[[ Material for this task, beginning ]]
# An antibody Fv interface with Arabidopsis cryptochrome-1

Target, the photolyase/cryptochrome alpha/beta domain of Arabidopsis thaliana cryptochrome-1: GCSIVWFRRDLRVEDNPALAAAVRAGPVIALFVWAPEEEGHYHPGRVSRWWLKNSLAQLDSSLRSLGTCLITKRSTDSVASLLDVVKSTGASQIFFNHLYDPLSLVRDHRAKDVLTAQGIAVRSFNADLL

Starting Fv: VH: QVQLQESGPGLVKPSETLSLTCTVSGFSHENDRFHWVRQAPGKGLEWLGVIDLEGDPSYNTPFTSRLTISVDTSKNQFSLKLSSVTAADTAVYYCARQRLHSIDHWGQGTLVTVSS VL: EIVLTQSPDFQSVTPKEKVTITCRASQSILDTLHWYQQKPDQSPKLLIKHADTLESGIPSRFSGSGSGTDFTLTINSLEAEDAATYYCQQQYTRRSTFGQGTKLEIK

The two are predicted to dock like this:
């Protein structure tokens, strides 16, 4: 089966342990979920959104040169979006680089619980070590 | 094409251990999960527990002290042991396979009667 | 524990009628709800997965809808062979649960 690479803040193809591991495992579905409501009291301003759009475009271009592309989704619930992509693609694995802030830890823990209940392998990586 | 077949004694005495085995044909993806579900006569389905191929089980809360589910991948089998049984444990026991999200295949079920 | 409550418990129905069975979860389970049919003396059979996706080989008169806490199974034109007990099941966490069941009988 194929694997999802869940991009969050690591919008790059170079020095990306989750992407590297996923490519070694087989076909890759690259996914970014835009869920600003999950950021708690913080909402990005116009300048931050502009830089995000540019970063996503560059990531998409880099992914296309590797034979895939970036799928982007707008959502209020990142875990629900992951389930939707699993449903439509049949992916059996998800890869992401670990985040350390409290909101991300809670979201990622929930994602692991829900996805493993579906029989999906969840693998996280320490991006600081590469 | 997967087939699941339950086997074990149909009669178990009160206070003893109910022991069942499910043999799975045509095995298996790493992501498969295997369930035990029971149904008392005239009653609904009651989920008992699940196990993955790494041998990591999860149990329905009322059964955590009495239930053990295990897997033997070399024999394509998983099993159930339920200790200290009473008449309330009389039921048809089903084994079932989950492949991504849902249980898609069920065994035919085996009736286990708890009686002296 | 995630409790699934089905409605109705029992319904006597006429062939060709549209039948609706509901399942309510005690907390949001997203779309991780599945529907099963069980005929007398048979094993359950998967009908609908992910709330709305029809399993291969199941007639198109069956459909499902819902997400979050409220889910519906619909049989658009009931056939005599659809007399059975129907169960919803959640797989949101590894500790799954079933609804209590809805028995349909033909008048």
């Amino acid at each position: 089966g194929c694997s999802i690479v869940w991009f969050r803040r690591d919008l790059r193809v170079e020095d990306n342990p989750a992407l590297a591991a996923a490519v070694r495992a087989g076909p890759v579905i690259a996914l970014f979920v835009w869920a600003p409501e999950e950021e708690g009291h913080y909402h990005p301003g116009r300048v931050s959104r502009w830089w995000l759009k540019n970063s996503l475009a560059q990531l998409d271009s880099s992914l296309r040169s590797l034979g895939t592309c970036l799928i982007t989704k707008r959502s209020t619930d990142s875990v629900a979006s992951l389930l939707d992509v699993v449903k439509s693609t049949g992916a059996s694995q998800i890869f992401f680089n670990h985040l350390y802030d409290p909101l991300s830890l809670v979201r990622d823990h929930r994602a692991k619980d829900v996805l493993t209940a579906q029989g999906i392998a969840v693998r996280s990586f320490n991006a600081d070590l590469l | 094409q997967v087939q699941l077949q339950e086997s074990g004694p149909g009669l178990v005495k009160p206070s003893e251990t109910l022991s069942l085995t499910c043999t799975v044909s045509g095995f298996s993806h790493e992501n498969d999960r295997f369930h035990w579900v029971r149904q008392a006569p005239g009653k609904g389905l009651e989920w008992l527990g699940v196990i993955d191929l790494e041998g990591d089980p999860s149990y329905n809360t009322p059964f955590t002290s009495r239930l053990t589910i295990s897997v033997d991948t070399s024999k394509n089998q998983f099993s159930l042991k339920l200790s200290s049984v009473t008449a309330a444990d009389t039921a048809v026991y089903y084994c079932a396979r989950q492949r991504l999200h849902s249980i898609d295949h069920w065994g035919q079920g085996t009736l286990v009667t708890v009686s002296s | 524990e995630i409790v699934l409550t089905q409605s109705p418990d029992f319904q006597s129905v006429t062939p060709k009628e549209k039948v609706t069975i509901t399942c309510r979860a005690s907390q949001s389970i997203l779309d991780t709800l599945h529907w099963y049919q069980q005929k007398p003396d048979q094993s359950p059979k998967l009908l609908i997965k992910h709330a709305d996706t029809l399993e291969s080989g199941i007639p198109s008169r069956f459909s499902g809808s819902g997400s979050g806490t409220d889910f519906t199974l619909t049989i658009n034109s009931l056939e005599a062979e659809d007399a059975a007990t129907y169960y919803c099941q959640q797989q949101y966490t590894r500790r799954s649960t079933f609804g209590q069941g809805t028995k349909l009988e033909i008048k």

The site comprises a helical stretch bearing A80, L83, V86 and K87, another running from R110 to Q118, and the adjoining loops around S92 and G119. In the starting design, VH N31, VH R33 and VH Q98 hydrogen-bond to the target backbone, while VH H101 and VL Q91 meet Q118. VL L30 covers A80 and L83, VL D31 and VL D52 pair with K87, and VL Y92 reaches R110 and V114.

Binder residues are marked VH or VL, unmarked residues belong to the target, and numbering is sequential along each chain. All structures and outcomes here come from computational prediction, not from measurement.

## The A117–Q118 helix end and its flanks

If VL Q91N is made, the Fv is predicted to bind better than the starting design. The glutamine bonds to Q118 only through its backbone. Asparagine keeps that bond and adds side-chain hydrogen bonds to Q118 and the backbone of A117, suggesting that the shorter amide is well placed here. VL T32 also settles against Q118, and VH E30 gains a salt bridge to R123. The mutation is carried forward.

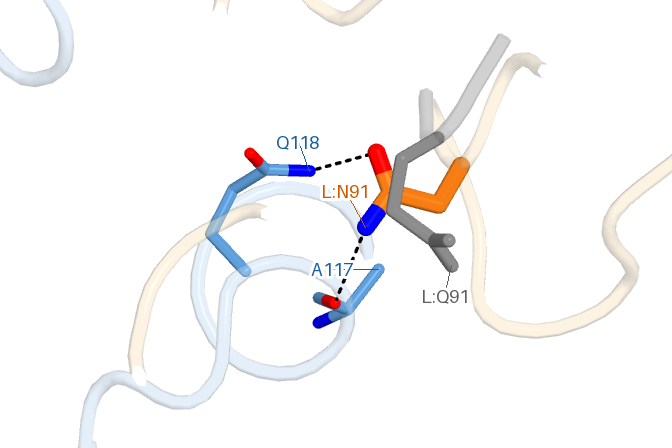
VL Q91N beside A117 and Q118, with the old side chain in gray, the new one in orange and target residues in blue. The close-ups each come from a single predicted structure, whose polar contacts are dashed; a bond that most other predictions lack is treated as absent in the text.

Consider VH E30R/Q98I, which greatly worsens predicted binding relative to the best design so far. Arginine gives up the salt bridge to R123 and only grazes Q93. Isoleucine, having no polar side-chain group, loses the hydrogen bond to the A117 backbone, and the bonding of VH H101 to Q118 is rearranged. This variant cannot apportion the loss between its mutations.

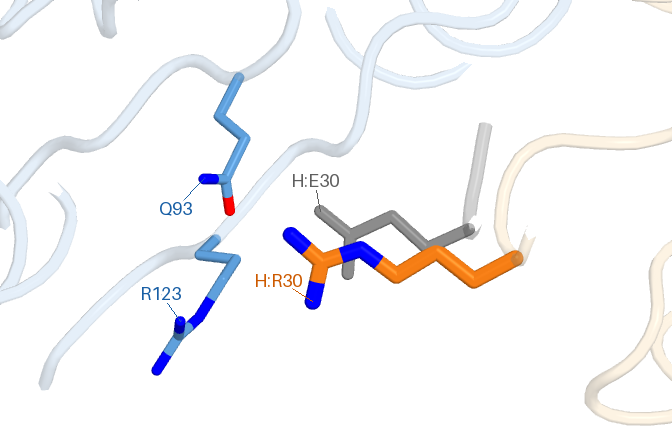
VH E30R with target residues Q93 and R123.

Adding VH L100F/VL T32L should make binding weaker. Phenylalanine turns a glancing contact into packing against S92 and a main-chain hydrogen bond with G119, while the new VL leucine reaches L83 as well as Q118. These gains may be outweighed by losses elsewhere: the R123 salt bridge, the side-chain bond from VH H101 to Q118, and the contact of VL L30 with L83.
[[ Material for this task, end ]]
◆ Task statement:
Your answer must be the data above, copied exactly from its first line through the line containing "The two are", and nothing more.

◆ Output below:
# An antibody Fv interface with Arabidopsis cryptochrome-1

Target, the photolyase/cryptochrome alpha/beta domain of Arabidopsis thaliana cryptochrome-1: GCSIVWFRRDLRVEDNPALAAAVRAGPVIALFVWAPEEEGHYHPGRVSRWWLKNSLAQLDSSLRSLGTCLITKRSTDSVASLLDVVKSTGASQIFFNHLYDPLSLVRDHRAKDVLTAQGIAVRSFNADLL

Starting Fv: VH: QVQLQESGPGLVKPSETLSLTCTVSGFSHENDRFHWVRQAPGKGLEWLGVIDLEGDPSYNTPFTSRLTISVDTSKNQFSLKLSSVTAADTAVYYCARQRLHSIDHWGQGTLVTVSS VL: EIVLTQSPDFQSVTPKEKVTITCRASQSILDTLHWYQQKPDQSPKLLIKHADTLESGIPSRFSGSGSGTDFTLTINSLEAEDAATYYCQQQYTRRSTFGQGTKLEIK

The two are predicted to dock like this:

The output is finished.